A University of Toronto law professor says a new federal crime bill chips away at sentencing provisions that require judges to consider all reasonable alternatives to jail. This, said Kent Roach, will only increase the over-representation of Aboriginal people in the criminal justice system.

“We’re going to have a future where one in every four people in prison are aboriginal,” he said. “And we’re going to have a future where perhaps more aboriginal people are going to go to jail than to university.”

Nearly half of the inmates in some Canadian prisons are Aboriginal people. That’s despite the fact they make up less than three per cent of the general population.

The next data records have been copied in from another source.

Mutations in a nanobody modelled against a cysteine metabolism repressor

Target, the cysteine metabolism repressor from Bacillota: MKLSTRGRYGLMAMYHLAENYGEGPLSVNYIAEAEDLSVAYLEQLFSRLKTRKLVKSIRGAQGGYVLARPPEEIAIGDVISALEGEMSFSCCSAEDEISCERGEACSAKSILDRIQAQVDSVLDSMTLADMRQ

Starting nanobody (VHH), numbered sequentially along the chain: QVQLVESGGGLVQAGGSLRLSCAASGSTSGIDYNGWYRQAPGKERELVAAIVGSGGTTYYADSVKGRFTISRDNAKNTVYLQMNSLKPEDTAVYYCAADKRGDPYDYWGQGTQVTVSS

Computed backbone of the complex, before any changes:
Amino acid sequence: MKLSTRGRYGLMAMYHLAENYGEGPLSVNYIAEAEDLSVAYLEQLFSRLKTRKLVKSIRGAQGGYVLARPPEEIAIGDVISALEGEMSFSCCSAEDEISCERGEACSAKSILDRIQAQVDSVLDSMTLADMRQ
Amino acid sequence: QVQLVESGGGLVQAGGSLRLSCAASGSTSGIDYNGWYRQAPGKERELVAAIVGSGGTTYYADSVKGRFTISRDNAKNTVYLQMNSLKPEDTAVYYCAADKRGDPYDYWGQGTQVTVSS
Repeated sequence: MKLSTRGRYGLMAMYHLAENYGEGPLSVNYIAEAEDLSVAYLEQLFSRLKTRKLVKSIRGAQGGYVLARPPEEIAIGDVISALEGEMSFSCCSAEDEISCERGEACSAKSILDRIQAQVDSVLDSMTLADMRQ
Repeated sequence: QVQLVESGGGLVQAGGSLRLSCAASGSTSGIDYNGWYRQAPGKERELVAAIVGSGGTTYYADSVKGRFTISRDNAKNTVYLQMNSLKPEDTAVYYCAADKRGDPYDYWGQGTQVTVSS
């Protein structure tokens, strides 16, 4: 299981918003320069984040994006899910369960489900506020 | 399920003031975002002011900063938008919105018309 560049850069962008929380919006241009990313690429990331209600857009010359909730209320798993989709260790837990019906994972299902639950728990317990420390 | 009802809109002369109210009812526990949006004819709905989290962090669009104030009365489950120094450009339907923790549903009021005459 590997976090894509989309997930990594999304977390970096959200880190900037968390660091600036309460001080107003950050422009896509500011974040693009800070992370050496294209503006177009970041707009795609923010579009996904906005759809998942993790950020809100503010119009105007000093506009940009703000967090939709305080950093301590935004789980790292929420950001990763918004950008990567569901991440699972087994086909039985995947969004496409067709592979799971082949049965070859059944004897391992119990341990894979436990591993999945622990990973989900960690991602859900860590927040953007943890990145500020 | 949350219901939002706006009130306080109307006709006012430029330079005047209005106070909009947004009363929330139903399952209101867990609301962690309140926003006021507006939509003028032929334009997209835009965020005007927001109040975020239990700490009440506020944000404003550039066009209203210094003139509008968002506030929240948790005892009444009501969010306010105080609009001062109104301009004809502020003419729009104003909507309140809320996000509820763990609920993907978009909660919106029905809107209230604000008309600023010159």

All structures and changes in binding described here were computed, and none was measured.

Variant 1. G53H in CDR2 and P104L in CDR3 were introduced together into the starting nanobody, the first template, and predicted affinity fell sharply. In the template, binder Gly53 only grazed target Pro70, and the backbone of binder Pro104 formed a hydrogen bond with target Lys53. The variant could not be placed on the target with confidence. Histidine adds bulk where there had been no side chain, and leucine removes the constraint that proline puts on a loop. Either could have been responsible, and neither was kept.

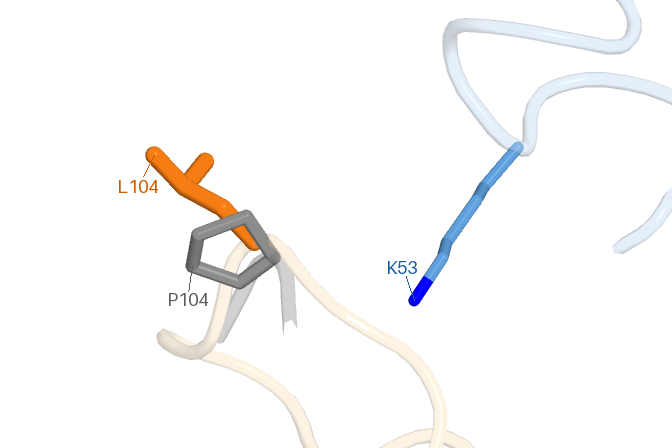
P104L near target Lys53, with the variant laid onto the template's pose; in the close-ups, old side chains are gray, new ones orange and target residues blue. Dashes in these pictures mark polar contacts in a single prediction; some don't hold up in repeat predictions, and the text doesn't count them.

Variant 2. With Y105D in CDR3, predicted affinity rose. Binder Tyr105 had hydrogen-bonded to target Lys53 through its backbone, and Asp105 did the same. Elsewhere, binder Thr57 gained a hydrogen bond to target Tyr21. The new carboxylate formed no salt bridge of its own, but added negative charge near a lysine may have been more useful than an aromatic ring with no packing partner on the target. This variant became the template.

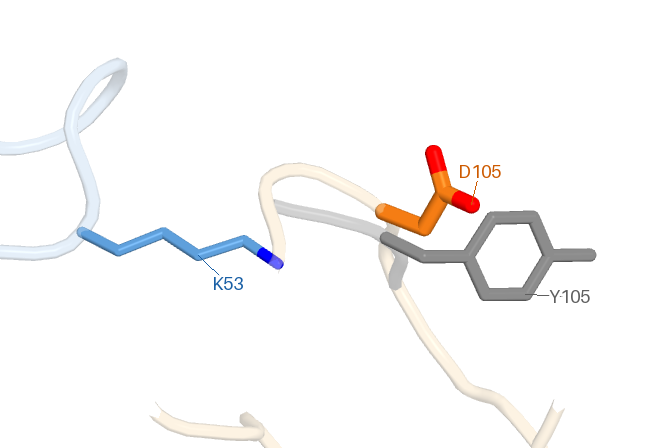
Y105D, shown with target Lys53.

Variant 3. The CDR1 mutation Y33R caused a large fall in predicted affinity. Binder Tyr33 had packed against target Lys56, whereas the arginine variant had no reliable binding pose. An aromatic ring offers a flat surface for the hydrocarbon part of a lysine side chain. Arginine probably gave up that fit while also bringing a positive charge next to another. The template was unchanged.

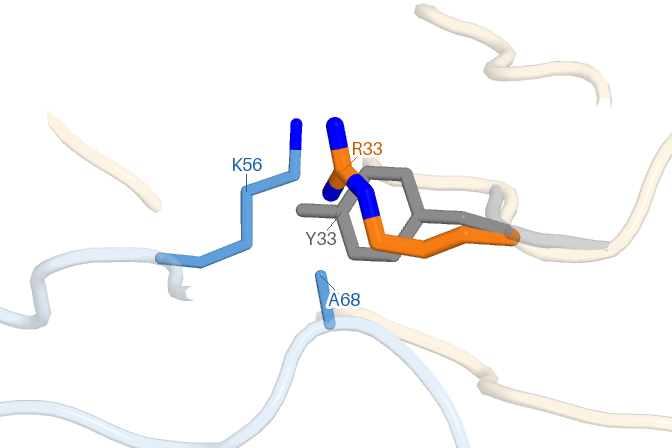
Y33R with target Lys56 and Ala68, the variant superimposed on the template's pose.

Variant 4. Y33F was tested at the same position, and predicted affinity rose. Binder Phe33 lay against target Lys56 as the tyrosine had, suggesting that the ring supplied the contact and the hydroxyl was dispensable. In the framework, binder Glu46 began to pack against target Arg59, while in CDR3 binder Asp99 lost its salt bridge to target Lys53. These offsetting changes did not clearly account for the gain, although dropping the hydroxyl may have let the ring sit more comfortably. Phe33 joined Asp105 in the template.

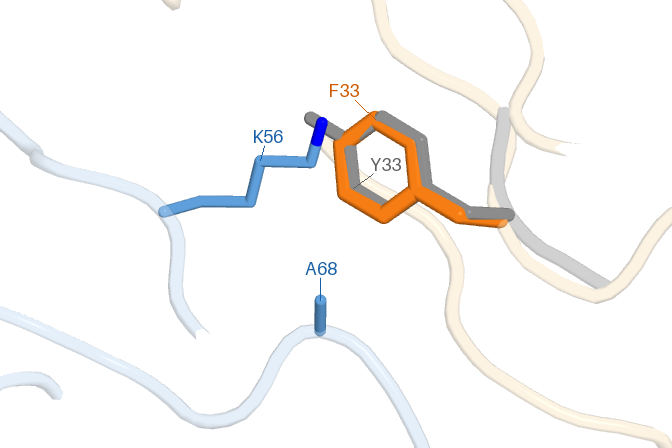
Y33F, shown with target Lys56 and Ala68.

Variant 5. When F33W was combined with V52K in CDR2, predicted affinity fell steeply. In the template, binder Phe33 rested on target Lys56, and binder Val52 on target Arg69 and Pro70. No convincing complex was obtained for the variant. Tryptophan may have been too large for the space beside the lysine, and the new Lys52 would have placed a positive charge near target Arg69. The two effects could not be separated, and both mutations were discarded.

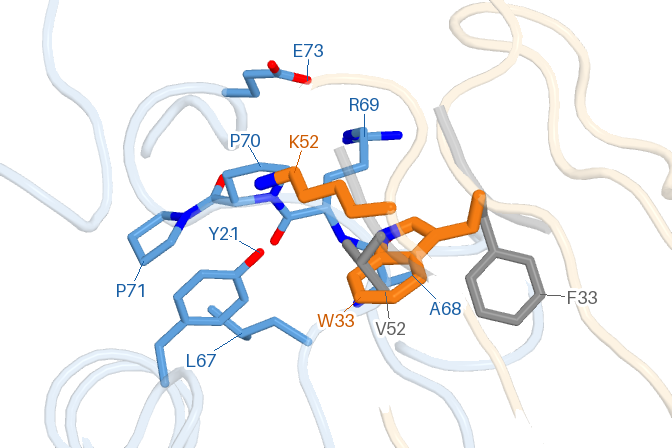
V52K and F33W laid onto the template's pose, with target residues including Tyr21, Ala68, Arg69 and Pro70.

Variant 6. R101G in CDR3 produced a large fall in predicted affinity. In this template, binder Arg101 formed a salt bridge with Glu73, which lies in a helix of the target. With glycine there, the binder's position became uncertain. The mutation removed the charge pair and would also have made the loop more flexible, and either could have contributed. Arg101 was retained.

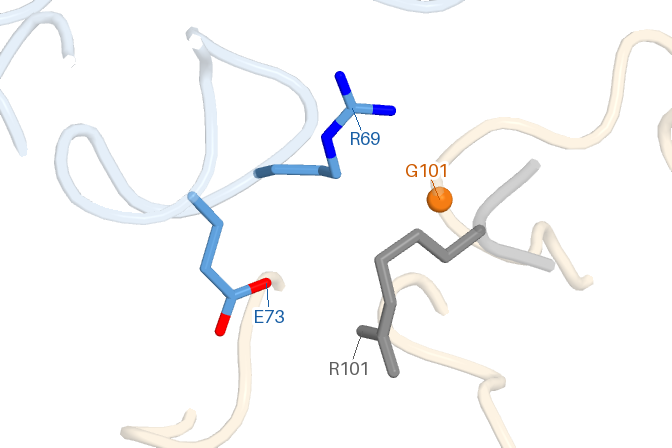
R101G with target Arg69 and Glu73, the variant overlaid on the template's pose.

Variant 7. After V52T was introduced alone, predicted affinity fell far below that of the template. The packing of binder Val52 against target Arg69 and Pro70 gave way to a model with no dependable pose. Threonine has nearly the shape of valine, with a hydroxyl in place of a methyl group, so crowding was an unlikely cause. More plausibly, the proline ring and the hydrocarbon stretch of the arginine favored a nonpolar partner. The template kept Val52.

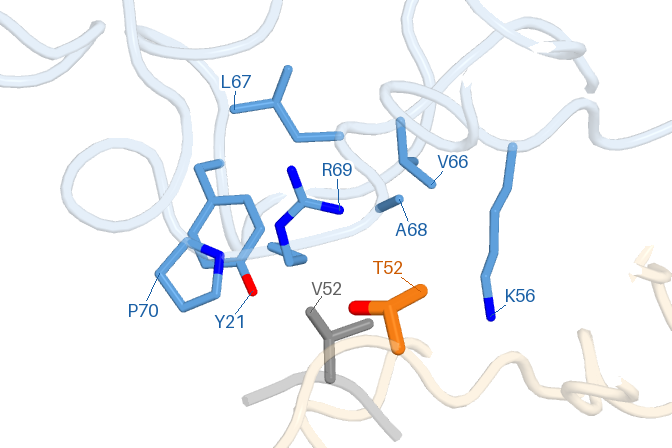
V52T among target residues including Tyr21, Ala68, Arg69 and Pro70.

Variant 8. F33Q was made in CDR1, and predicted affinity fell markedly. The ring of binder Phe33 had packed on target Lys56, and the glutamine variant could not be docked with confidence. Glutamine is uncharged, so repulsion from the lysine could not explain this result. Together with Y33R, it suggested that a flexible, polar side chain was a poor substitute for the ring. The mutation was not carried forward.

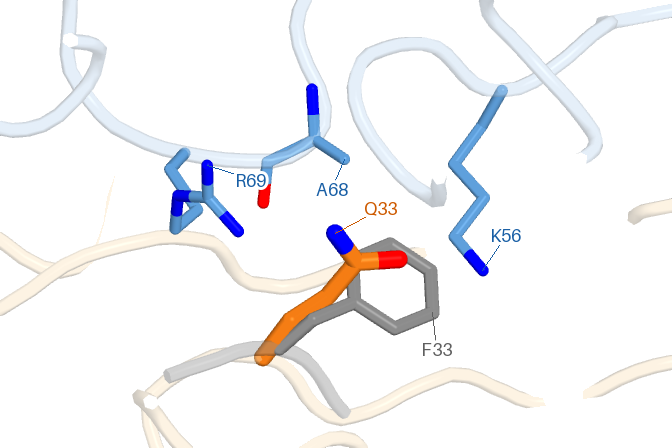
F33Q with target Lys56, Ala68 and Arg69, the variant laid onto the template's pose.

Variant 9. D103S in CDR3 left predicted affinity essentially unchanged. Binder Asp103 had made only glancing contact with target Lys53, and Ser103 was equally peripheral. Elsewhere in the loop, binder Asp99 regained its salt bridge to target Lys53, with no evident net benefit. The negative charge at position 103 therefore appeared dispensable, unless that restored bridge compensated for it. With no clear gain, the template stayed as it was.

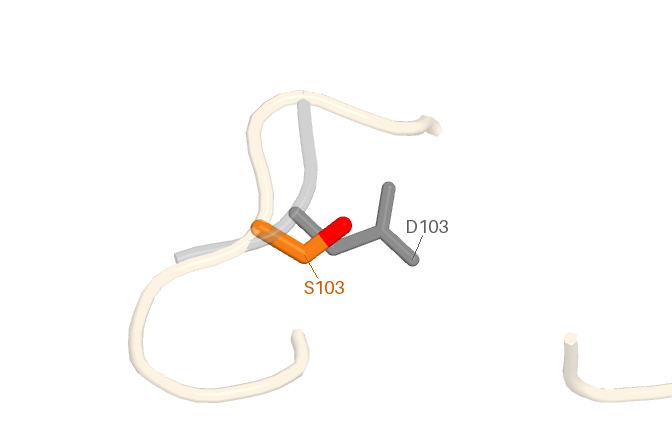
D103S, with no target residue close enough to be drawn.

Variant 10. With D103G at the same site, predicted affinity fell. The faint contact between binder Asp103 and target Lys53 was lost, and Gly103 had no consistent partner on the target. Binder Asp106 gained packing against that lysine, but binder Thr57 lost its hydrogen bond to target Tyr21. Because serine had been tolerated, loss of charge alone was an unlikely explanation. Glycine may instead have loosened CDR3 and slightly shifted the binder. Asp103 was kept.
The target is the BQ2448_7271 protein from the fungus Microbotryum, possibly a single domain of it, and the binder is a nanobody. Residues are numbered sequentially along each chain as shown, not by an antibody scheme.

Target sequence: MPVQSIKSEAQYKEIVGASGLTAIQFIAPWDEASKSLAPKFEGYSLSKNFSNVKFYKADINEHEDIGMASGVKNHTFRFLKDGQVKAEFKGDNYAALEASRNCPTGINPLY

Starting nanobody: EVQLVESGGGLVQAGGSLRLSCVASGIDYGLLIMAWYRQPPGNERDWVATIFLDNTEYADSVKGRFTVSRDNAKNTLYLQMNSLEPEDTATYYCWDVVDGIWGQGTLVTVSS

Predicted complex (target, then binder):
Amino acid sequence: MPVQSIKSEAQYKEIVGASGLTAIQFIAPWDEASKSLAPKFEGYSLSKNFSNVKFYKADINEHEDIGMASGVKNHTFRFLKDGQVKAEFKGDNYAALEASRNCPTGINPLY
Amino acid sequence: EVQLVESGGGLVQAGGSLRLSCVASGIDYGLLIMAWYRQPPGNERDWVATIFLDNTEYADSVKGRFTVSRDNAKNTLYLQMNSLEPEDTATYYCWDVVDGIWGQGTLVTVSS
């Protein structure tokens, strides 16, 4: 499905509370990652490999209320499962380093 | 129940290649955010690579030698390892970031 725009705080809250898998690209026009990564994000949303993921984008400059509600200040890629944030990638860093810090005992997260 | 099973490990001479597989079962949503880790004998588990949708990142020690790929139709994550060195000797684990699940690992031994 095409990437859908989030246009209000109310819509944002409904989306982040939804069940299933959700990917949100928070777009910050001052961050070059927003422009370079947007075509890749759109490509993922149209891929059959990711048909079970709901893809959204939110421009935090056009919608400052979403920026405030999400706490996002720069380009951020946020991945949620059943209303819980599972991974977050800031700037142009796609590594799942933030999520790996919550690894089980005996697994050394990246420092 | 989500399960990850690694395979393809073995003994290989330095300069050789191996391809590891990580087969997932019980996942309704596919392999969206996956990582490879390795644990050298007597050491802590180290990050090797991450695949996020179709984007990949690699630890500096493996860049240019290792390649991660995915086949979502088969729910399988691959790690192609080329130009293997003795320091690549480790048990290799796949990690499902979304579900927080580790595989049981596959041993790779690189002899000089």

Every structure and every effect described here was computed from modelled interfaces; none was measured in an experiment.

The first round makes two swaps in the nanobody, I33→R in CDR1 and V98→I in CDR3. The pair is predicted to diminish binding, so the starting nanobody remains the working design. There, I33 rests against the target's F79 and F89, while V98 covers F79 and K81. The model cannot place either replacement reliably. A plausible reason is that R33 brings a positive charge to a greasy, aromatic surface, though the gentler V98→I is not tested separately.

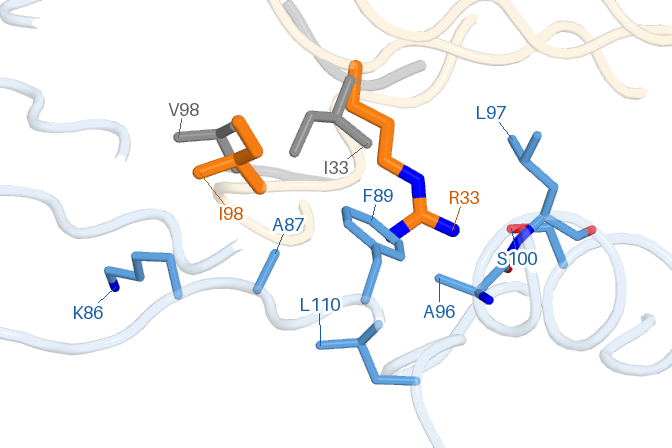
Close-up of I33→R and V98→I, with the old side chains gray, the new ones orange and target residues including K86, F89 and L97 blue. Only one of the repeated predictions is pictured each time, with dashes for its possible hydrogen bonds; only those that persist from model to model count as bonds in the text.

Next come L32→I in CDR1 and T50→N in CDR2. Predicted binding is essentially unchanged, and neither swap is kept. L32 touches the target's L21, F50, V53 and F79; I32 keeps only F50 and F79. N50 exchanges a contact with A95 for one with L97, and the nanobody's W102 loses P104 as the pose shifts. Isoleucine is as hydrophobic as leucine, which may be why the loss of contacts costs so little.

So, funny story. It turns out that when you take away the ability of judges to… well… judge, they also lose the ability to factor in the causes of crime and the best interest of not only the criminal defendant, but society at large. Poverty and crime are inherently linked. Not all crimes, to be sure, are caused by poverty. One would have to stretch the definition of ‘poverty’ pretty thin to claim that Bernie Madoff was impoverished, but the types of violent and property crime that the omnibus crime bill are supposedly targeting is linked to poverty.

Now the “tough on crime” crowd usually chimes in at this point (after calling me a ‘hug a thug liberal’ or claiming that I care more about criminals than I do their victims), saying that criminals belong in jail for the good of society. They will usually add something about ‘activist judges’ and needing to ‘send a strong message’ to criminals. Mandatory minimum sentencing, they seem to think, acts as a deterrent from crime. After all, criminals spend a lot of time weighing up the pros and cons of their actions beforehand, carefully exploring the minutiae of the criminal code, and reason that since judges will just let them go, there’s no reason not to rob that house.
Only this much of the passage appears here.